В подвале мать держала кучу макулатуры, там были и всякие ненужные учебники. Она читала учебники английского, переводила тексты, благо были они написаны простенько, да и ее собственный карандаш там и тут еще оставался на полях. Тексты повествовали о первом человеке на Луне, о том, как Оливер Твист жил с воришками, о том, как Джэйн Эйр страдала от голода и холода в каком-то жутком доме с другими девочками, там был рассказ про Шерлока Холмса и доктора Ватсона, там был рассказ про доктора Джэкила и мистера Хайда. Как сейчас помню, мама мне сказала:
— Вот и наш папа, как доктор Джэкил с мистером Хайдом… если не пьет, то вроде приличный человек, а как выпьет, так настоящий мистер Хайд. Это болезнь, — говорила она, — алкоголизм, химическая зависимость, от этого и психика, и все меняется, разрушается совершенно, и тело тоже, печень, почки, мозг, все становится трухой…

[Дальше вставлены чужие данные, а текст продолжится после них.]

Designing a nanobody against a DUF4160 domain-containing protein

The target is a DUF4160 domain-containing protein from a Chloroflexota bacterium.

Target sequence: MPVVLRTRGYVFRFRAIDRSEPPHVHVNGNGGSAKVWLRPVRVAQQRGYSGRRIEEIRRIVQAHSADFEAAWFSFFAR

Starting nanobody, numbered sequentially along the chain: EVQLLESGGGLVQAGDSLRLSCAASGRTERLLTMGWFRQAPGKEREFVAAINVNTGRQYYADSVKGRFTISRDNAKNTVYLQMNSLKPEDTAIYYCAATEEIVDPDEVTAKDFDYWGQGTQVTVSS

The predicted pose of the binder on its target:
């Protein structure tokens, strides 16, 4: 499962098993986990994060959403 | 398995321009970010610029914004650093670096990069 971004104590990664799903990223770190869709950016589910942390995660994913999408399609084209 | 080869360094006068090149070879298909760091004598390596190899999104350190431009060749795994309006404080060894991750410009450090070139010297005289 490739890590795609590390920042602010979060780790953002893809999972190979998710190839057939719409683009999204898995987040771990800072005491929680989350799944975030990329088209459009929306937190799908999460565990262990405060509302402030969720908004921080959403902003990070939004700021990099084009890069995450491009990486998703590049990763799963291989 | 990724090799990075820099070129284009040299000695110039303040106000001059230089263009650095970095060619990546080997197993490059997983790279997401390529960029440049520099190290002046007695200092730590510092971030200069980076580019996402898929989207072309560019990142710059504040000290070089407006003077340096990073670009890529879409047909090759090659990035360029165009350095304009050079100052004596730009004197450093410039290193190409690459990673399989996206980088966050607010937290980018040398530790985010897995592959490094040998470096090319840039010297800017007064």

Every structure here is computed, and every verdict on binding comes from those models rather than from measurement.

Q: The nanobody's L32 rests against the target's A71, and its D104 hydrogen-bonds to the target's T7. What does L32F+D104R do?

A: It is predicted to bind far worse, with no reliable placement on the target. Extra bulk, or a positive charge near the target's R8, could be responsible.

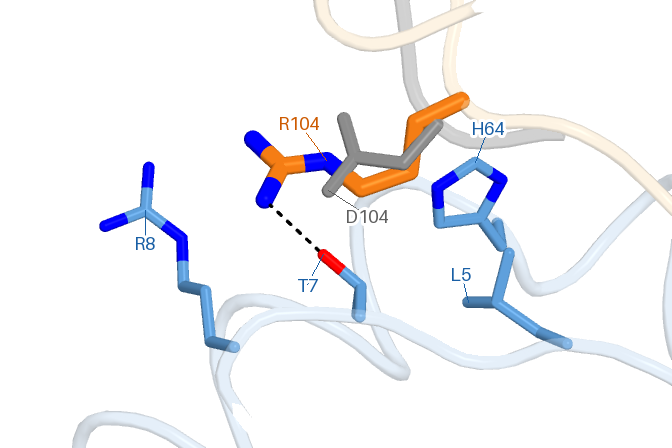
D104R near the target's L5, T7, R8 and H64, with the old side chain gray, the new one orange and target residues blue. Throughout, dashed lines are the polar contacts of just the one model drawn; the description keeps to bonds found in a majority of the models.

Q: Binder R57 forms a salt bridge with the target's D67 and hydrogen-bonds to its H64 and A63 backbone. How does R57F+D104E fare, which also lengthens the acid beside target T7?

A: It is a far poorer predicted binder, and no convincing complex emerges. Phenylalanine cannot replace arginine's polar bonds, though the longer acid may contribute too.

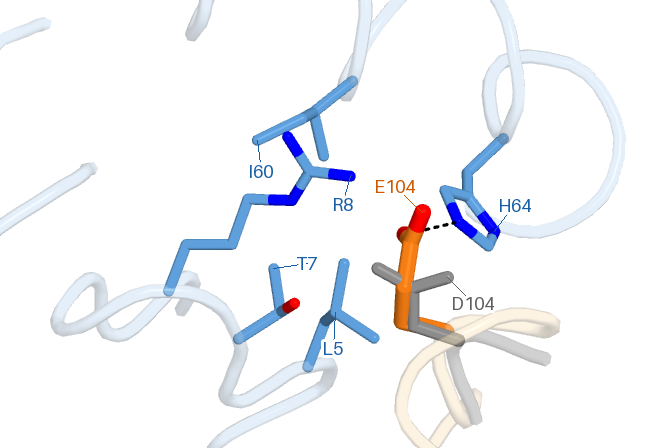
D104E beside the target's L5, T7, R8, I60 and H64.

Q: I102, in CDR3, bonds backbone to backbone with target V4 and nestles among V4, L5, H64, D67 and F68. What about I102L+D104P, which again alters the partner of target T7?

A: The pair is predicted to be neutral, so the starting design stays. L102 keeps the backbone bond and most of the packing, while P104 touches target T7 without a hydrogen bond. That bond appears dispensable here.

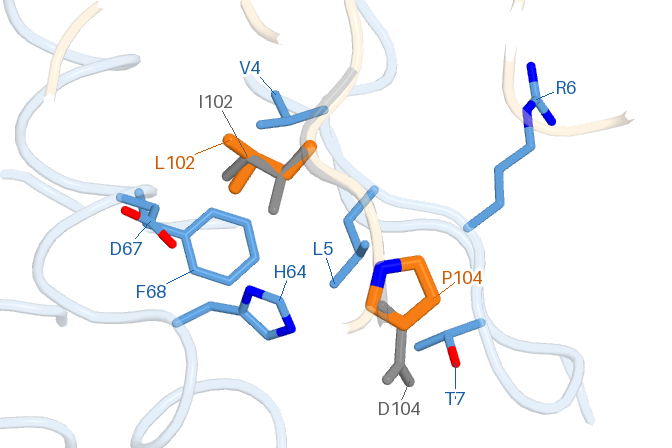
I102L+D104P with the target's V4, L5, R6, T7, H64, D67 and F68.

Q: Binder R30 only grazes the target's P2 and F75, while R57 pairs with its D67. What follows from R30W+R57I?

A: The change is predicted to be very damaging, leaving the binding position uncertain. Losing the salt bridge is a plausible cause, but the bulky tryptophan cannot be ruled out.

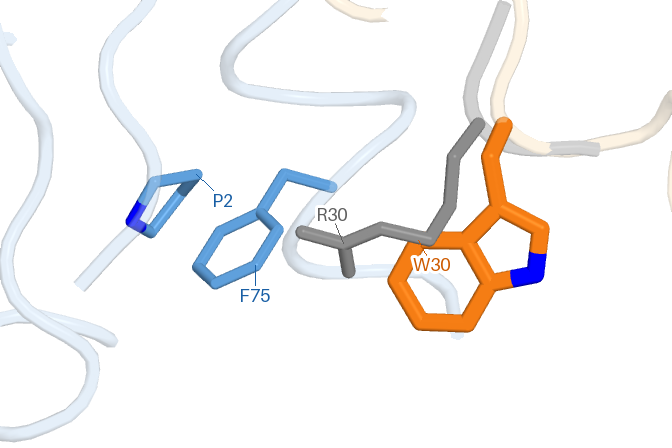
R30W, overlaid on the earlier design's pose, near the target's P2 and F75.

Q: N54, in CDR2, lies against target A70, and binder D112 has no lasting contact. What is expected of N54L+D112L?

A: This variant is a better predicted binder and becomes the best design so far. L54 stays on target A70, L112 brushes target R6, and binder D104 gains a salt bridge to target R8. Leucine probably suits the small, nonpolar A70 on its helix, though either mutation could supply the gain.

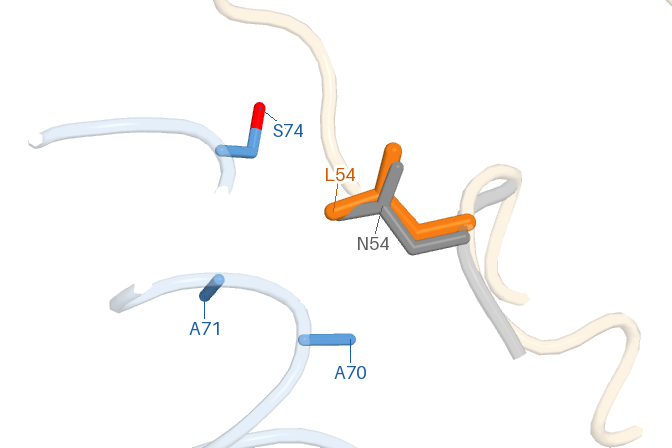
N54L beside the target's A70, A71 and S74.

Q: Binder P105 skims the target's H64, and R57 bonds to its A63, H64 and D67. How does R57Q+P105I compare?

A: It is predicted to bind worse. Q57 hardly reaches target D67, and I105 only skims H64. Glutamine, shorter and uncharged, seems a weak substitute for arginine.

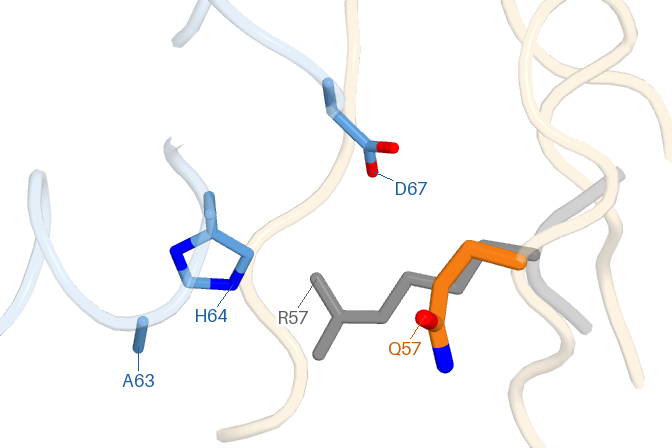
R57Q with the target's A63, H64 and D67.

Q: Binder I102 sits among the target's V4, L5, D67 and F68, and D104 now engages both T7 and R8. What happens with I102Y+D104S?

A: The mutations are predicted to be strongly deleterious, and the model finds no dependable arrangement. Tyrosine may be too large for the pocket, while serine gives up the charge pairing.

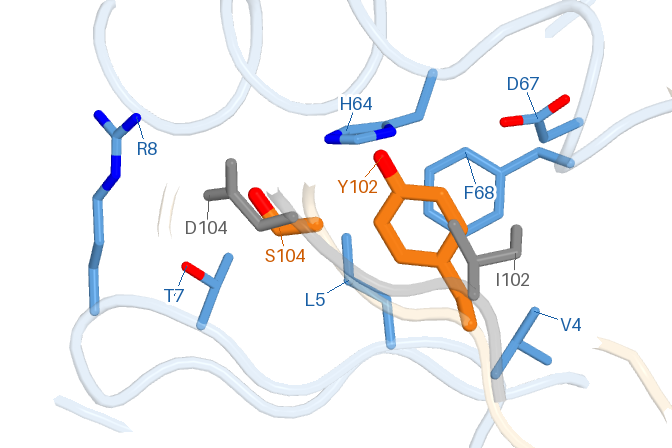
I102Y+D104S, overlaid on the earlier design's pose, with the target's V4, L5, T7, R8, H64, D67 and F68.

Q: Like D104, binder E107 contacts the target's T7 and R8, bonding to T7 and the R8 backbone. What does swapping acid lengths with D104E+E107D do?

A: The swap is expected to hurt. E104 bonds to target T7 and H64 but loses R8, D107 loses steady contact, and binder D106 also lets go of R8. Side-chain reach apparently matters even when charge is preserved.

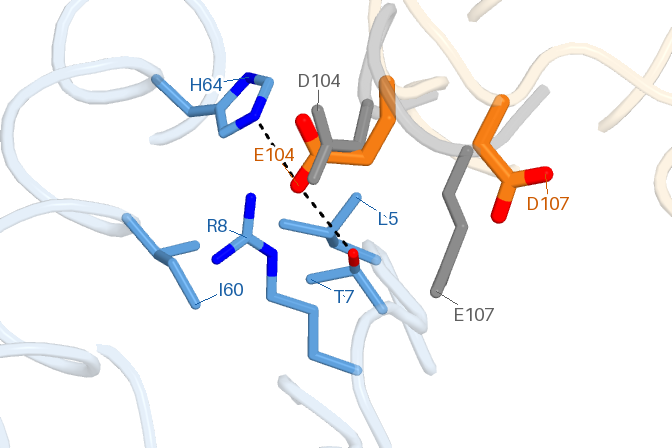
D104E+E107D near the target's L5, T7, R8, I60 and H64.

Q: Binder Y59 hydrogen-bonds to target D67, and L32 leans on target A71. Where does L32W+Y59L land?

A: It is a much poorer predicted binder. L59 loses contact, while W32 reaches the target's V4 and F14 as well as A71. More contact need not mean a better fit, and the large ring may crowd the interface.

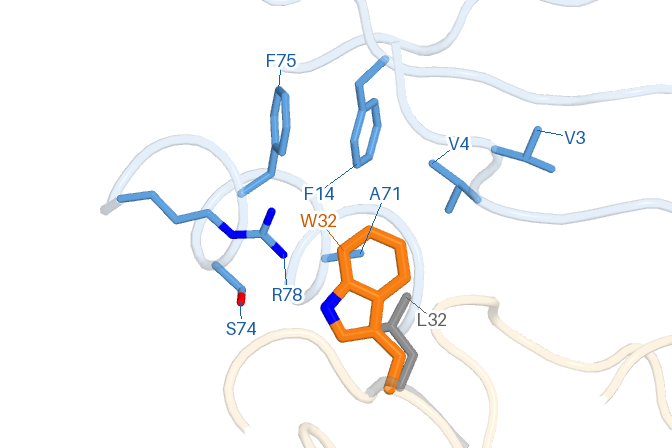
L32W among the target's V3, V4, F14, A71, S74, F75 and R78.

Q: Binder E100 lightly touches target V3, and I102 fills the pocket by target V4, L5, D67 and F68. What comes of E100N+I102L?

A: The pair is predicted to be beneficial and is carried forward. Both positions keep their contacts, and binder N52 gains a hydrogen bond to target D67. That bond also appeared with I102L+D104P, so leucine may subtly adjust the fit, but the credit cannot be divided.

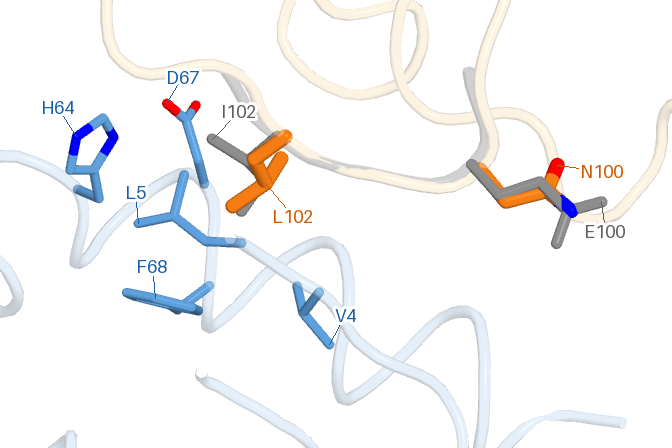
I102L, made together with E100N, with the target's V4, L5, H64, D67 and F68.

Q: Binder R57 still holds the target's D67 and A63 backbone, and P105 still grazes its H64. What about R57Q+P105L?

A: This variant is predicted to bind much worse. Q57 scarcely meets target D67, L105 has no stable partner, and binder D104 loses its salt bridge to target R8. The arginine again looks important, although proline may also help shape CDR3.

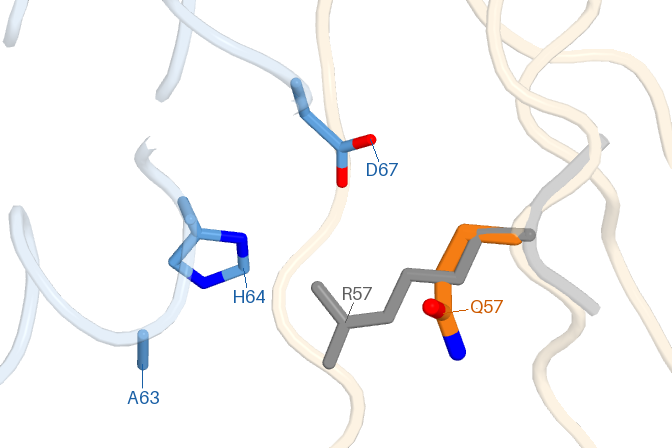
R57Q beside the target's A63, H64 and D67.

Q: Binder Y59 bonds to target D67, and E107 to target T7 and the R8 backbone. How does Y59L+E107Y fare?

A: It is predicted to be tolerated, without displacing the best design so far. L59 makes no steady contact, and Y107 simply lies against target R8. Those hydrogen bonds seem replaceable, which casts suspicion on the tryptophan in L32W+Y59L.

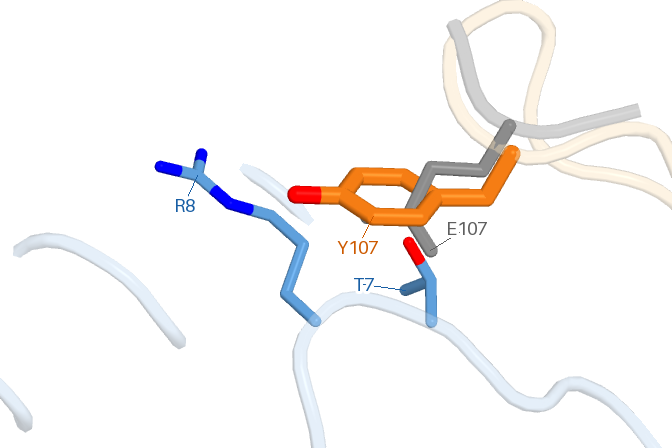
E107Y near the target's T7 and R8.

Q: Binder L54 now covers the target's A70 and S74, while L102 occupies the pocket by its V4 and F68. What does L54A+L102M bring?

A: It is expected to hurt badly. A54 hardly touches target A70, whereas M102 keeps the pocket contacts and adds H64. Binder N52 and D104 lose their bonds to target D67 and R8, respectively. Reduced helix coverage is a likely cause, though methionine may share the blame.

Она снова читала: отрывок из Джека Лондона, из Хижины дяди Тома, ну и тому подобное…
Вот так, в подвале, я получал мои первые уроки английского. Иногда она пела французские песенки. В школе она учила французский. Английский начала в вечерней школе, потому что попала в вечерку, где не было французского. Она совсем чуть-чуть читала по-французски. Тоже какие-то тексты, совершенно бестолковые. Про парижское метро, день независимости, про то, как французский народ в один прекрасный день разобрал Бастилию по кирпичикам и сделал на ее месте площадь Звезды, про то, как строили Эйфелеву башню, про Эсмеральду и Кваземоду. Больше рассказывала, чем читала. Все это было нужно только затем, чтобы отвлечь меня от того ужаса, который наполнял нашу жизнь; жизнь, которая рушилась где-то наверху, — так начали совершаться мои первые побеги от реальности в подвал с английским и французским… Мне тогда было пять, шесть, семь лет, и длилось это довольно долго… и будто не в рост все шло, не в гору, как это обычно бывает: цифры взбирались вверх, а мы словно проваливались с каждым годом глубже и глубже, света в нашей яме становилось совсем мало… тускло было, как в этой бойлерной!
* * *
Мать подавала на развод, но им не дали развестись. Мы перебрались к бабке. Я спал на раскладушке, мать на софе дяди, сам дядя спал в спальном мешке на кухне, и тоже бывал пьян. Мать мне в те вечера рассказывала о своей жизни, о своей первой любви, она читала мне странные книги, большие взрослые книги.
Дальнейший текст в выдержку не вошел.